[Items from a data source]
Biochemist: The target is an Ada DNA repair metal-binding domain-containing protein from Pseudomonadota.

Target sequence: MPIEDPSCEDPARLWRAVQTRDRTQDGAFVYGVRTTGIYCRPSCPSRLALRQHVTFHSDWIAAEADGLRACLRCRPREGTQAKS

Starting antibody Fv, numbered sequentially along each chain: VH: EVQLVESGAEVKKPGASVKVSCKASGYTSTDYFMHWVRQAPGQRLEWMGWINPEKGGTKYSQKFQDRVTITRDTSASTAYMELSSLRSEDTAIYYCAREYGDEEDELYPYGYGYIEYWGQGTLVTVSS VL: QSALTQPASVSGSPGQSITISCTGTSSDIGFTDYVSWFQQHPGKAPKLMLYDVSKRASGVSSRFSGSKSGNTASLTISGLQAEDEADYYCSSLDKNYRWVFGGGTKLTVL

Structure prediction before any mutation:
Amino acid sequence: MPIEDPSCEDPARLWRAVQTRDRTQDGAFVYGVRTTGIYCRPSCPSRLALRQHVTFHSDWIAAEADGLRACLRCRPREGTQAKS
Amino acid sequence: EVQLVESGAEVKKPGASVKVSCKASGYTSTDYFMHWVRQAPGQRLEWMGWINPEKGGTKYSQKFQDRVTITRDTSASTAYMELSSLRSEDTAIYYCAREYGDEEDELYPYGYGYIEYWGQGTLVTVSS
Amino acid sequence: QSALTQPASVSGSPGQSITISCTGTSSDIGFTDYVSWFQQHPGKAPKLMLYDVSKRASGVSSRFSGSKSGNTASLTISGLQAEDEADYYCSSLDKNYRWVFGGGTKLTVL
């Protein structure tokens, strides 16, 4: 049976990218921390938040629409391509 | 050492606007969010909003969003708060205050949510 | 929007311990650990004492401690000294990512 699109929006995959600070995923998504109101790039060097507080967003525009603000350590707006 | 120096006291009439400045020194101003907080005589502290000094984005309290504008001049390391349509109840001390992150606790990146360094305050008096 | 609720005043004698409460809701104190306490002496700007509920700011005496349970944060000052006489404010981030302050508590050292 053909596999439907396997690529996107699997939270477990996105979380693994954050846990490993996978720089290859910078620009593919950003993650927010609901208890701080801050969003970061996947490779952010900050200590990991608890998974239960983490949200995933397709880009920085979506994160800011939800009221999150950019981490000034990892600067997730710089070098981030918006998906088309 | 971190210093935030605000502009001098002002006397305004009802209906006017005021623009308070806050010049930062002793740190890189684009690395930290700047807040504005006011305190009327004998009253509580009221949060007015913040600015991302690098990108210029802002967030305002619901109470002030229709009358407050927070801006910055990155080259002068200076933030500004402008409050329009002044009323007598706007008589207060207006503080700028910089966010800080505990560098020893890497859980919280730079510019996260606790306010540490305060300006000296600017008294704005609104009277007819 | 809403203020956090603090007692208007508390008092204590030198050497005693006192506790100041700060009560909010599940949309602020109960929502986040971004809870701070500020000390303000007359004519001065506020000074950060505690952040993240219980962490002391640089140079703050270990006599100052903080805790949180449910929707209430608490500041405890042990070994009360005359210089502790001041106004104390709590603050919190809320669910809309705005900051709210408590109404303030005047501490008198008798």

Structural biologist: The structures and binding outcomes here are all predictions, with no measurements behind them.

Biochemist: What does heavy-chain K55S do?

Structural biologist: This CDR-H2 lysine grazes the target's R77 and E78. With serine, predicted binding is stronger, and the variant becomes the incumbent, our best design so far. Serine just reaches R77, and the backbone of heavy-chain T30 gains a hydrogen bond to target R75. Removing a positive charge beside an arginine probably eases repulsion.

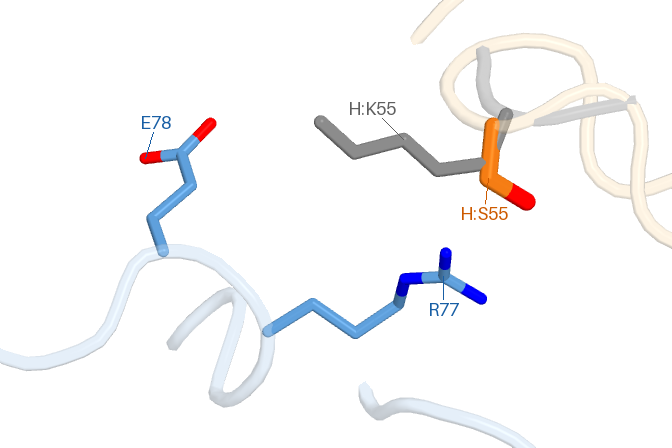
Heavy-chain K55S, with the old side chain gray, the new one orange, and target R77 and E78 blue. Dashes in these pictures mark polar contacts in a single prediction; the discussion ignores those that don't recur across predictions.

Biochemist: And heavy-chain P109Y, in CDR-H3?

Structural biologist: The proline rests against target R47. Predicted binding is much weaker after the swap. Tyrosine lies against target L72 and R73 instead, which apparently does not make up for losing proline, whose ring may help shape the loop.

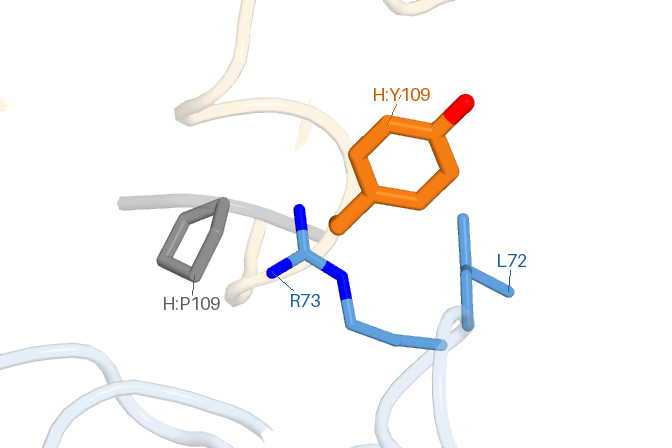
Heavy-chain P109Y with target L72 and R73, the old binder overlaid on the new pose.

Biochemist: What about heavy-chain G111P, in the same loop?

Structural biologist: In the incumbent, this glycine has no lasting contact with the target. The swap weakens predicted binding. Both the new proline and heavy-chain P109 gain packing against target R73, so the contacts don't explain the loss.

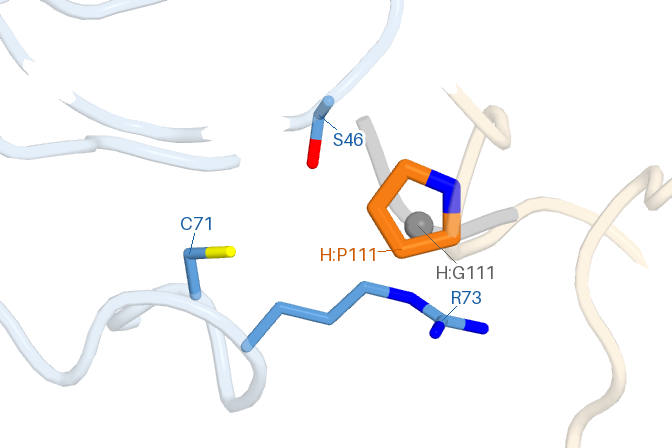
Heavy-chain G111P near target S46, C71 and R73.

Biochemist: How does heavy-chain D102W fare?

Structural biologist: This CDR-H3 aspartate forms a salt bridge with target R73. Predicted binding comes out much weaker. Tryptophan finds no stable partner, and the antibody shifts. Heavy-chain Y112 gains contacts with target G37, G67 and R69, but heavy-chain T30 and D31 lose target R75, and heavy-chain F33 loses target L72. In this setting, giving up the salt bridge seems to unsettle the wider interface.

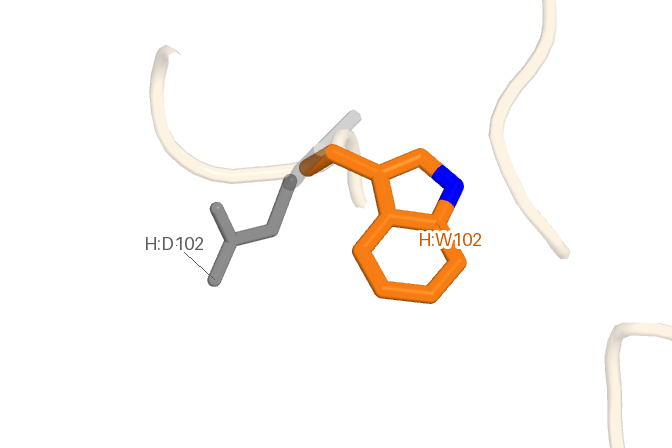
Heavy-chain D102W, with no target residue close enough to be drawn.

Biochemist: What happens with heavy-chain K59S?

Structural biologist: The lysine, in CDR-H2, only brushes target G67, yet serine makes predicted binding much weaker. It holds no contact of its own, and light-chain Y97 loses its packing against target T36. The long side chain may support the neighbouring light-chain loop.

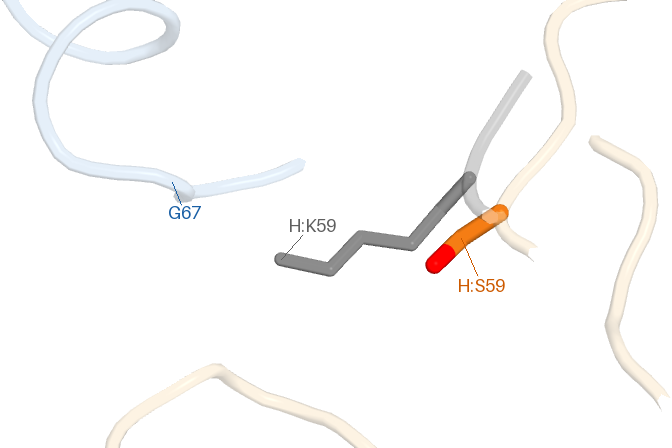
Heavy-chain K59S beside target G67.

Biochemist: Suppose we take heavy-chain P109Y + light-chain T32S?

▶ _Task objective_
Every line that holds the string "sequence" must be copied from the records above.

▶ _Answer to this problem_
Target sequence: MPIEDPSCEDPARLWRAVQTRDRTQDGAFVYGVRTTGIYCRPSCPSRLALRQHVTFHSDWIAAEADGLRACLRCRPREGTQAKS
Amino acid sequence: MPIEDPSCEDPARLWRAVQTRDRTQDGAFVYGVRTTGIYCRPSCPSRLALRQHVTFHSDWIAAEADGLRACLRCRPREGTQAKS
Amino acid sequence: EVQLVESGAEVKKPGASVKVSCKASGYTSTDYFMHWVRQAPGQRLEWMGWINPEKGGTKYSQKFQDRVTITRDTSASTAYMELSSLRSEDTAIYYCAREYGDEEDELYPYGYGYIEYWGQGTLVTVSS
Amino acid sequence: QSALTQPASVSGSPGQSITISCTGTSSDIGFTDYVSWFQQHPGKAPKLMLYDVSKRASGVSSRFSGSKSGNTASLTISGLQAEDEADYYCSSLDKNYRWVFGGGTKLTVL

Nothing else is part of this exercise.